Formen des Stockwerkeigentums gibt es schon seit über 4000 Jahren. Dem Zürcher Verfassungsrechtler und FDP-Politiker Eugen Huber war dies stets ein Dorn im Auge: Als er 1892 vom Bundesrat den Auftrag erhalten hatte, ein Zivilgesetzbuch (ZGB) zu formulieren, strich er kurzerhand die «lästige Erbschaft» aus dem Vorgängergesetz. Das Schweizer Zivilgesetzbuch trat deshalb 1912 ohne Stockwerkeigentum in Kraft. Erst 1965 wurde diese Rechtsform als Artikel 712 wieder ins ZGB aufgenommen.
Seither nimmt der Anteil an Stockwerkeigentum stetig zu: 1970 lag die Wohneigentümer-Quote gemäss der «Gebäude- und Wohnungsstatistik» des Bundes bei 28,5 Prozent, Ende 2019 war sie bereits bei 36,4 Prozent. «Der Erwerb von Stockwerkeigentum ist nach wie vor im Trend», sagt Thomas Utz, Co-Leiter des Instituts für Innovation, Design und Engineering (IDEE) an der OST – Ostschweizer Fachhochschule.
Wenn das finanzieren einer Haussanierung schwierig wird
Doch die beliebte Wohnform basiert auf einer lieblos formulierten juristischen Basis. «Das Problem liegt in der Eigentumsform», erklärt Utz. Während ein Hausbesitzer das alleinige Recht am Besitz habe und darüber auch entscheiden könne, müsse der Stockwerkeigentümer Besitz und die damit verbundenen Pflichten mit anderen Menschen teilen. Der Haken daran: Bei einer Haussanierung könne ein Alleineigentümer einen allenfalls nötigen Kredit bei einer Bank aufnehmen, der Stockwerkeigentümer-Gemeinschaft sei dies aber verwehrt, weil sie keine eigene Rechtsform besitze.

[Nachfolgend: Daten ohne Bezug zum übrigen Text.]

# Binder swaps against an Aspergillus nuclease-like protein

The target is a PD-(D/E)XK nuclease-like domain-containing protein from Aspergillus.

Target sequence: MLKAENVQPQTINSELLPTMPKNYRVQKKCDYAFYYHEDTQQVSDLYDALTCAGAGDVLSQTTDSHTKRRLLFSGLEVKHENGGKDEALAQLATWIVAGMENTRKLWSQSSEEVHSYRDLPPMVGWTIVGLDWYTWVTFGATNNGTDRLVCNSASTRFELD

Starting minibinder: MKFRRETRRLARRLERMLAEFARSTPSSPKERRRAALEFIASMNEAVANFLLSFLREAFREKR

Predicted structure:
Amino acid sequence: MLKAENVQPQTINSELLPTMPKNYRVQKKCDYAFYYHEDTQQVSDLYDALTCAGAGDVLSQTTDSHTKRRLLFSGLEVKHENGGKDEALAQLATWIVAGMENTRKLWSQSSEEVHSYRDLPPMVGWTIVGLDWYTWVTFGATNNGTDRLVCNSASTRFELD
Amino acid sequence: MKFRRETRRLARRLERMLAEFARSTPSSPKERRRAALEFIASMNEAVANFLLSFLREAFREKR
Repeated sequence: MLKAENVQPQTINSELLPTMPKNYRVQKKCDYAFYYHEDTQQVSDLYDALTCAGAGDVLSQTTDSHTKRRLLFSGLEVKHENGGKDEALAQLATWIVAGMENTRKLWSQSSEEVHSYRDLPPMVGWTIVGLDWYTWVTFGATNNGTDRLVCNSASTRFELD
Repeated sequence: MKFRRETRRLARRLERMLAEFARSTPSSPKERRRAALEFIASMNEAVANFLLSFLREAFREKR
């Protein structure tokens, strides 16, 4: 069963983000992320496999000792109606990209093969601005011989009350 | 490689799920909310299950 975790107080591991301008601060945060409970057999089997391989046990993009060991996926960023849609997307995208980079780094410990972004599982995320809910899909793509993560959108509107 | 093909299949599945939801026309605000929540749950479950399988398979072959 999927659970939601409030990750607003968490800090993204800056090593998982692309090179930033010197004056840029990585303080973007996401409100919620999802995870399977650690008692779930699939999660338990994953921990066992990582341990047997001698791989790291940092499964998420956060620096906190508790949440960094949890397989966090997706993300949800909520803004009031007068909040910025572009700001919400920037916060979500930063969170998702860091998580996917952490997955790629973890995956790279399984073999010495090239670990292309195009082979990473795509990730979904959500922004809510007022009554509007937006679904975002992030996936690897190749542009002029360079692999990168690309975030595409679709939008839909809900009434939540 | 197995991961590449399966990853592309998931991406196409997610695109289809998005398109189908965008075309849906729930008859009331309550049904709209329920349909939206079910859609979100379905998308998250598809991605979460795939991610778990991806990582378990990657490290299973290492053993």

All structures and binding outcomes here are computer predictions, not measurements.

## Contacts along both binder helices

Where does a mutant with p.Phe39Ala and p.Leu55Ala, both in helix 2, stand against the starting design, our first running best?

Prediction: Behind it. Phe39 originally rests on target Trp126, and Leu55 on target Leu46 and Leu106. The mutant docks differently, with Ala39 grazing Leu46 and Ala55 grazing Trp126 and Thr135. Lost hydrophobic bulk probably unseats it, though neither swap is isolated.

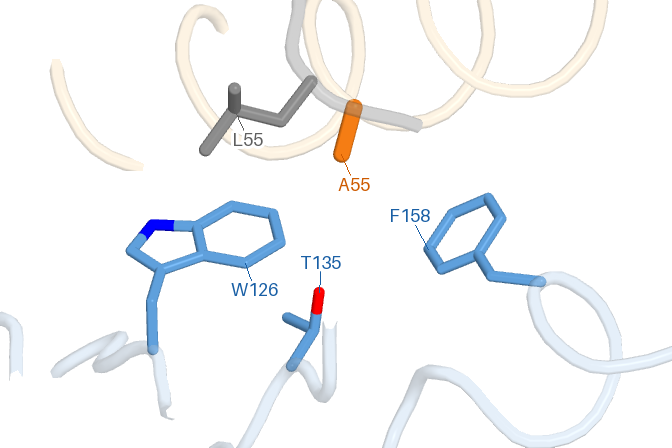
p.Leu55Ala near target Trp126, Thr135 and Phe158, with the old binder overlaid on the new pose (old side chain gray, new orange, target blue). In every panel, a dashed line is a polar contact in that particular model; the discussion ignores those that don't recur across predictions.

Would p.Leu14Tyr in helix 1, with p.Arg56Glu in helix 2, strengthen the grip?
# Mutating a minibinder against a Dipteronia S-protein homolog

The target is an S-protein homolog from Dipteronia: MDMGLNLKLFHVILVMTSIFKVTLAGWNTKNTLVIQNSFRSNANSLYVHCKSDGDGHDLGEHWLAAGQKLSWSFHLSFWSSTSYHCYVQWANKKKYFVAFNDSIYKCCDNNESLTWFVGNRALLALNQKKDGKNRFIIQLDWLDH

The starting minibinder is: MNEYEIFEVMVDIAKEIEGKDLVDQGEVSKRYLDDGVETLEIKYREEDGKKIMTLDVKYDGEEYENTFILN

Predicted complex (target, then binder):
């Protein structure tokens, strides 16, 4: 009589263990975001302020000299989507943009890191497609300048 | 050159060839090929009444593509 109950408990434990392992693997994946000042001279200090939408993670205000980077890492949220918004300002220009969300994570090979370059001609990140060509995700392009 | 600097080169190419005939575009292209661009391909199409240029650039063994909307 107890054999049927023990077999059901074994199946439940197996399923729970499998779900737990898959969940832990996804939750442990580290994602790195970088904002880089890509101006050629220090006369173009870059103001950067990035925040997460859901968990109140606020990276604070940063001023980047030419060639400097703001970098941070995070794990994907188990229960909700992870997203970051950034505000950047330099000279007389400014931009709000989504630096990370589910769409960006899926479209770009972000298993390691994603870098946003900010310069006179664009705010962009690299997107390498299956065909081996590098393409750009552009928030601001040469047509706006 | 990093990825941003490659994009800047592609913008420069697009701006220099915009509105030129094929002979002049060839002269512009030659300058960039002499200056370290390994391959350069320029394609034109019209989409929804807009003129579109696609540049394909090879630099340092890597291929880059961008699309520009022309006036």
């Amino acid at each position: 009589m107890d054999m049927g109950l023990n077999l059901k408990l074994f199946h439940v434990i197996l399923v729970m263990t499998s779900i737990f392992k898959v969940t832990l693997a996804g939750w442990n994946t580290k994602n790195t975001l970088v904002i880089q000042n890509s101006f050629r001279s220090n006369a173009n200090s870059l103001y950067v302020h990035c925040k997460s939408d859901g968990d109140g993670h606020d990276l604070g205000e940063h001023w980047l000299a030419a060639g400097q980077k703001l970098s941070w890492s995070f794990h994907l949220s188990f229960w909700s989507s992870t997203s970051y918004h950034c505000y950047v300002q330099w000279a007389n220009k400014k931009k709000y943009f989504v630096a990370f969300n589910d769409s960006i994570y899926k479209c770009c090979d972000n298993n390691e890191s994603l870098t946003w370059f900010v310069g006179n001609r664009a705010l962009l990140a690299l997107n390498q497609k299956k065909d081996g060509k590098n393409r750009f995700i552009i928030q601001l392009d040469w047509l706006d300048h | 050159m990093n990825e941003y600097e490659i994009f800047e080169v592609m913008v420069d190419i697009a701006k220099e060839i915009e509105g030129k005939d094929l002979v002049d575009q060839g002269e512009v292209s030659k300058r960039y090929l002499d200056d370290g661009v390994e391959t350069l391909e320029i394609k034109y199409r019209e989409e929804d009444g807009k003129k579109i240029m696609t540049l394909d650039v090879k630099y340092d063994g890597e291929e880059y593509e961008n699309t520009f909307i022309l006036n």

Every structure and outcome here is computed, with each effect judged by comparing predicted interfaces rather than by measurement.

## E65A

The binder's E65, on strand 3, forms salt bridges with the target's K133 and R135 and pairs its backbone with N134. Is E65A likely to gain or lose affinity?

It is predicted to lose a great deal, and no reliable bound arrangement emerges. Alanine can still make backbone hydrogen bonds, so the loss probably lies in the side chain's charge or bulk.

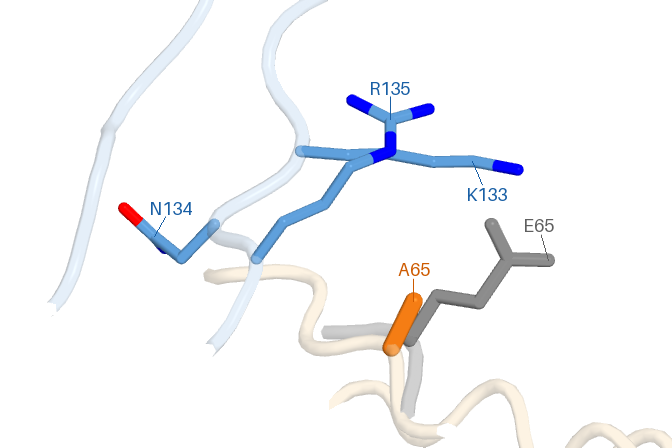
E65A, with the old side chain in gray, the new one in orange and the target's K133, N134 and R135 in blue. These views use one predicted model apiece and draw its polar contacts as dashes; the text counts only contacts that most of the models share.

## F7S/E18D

«Die Mehrheit der Stockwerkeigentümergemeinschaften äufnen deshalb einen Erneuerungsfonds. Aber eben nicht alle. Und viele haben einen zu kleinen Fonds», führt Utz aus. Die Folge: «Die Sanierung bleibt aus und die Liegenschaft verliert an Wert.» Dies sei immerhin bei jeder dritten Liegenschaft der Fall. Das Immobilienmonitoring der Raiffeisen-Bank kommt deshalb zum Schluss: «Die Sanierungsquote ist tief: Aktuell liegt sie bei nur rund 1 Prozent jährlich. Somit würde es 100 Jahre dauern, bis in der Schweiz alle Gebäude einen langfristig nachhaltigen Standard erreicht hätten.»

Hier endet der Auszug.